Brief: The lines to be copied are those below that contain "model".

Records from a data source
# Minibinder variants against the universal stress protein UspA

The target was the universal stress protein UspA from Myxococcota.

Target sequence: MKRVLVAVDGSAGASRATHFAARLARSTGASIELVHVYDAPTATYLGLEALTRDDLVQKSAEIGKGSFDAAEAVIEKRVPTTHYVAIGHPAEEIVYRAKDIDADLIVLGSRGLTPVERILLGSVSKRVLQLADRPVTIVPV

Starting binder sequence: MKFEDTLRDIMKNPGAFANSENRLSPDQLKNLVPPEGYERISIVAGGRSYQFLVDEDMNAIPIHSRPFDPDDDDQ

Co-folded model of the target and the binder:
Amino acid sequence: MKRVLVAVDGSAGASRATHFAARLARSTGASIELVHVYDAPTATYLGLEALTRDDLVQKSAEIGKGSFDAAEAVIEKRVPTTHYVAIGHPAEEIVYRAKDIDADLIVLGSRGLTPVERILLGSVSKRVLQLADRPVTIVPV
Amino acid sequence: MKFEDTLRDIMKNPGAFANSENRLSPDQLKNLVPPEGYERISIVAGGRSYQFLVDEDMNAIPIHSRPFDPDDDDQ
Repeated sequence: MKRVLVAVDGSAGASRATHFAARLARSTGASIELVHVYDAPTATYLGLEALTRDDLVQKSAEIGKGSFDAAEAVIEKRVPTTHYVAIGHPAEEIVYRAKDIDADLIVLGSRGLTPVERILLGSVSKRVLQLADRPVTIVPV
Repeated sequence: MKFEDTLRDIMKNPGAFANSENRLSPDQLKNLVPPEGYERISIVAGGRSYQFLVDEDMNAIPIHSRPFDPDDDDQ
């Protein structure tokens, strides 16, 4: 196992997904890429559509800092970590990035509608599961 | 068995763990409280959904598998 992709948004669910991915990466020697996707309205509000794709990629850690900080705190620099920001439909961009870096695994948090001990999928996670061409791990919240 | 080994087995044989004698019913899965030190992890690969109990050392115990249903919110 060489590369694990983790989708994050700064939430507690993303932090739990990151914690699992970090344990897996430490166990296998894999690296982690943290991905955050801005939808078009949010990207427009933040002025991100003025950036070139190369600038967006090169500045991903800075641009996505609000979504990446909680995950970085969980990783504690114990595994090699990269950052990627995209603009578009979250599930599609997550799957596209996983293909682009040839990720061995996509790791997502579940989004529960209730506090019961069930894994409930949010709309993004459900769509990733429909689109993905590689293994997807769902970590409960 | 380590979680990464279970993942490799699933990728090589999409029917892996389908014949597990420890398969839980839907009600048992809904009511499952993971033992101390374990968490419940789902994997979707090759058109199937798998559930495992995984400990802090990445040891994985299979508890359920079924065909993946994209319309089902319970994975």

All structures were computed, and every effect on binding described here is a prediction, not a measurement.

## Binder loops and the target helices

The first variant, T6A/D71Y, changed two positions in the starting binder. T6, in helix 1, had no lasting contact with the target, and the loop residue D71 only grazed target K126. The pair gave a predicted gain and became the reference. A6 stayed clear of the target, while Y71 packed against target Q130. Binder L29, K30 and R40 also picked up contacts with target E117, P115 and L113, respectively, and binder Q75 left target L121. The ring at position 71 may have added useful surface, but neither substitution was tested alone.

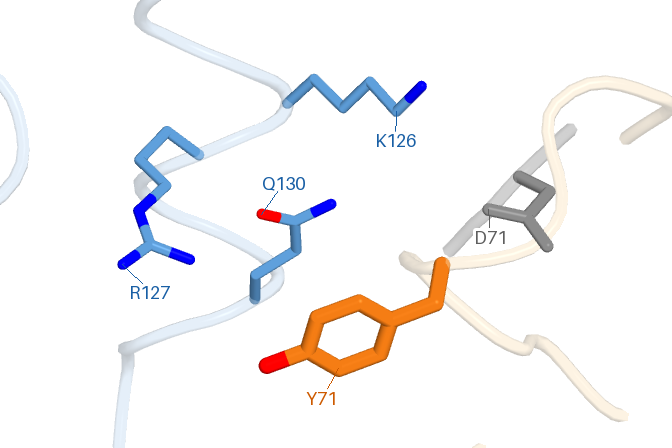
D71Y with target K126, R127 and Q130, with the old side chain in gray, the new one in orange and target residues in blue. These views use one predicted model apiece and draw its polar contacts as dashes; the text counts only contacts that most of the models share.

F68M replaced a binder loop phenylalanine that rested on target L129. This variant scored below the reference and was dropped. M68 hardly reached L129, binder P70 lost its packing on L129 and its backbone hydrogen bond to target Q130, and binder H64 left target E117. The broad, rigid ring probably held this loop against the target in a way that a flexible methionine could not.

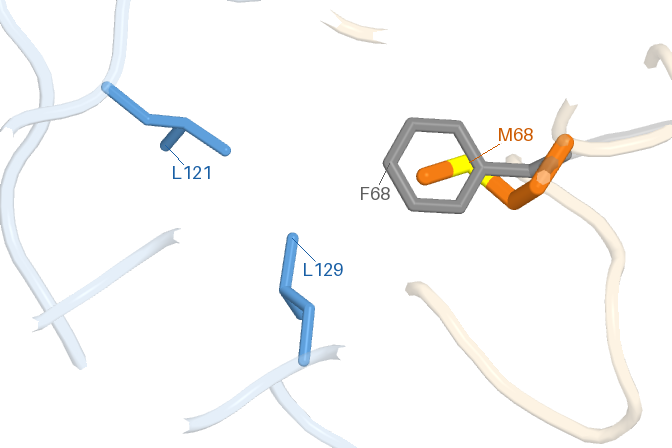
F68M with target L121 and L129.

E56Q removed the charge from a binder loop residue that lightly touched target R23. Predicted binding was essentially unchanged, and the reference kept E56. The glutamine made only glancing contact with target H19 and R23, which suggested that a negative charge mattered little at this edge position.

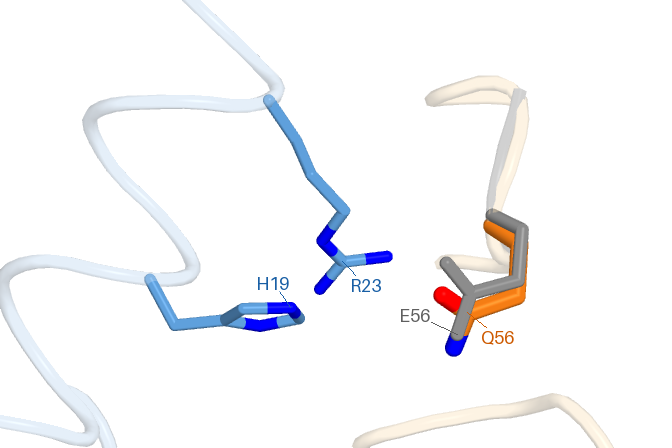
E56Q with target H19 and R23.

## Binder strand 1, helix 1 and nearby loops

Written answer:
Co-folded model of the target and the binder:
D71Y with target K126, R127 and Q130, with the old side chain in gray, the new one in orange and target residues in blue. These views use one predicted model apiece and draw its polar contacts as dashes; the text counts only contacts that most of the models share.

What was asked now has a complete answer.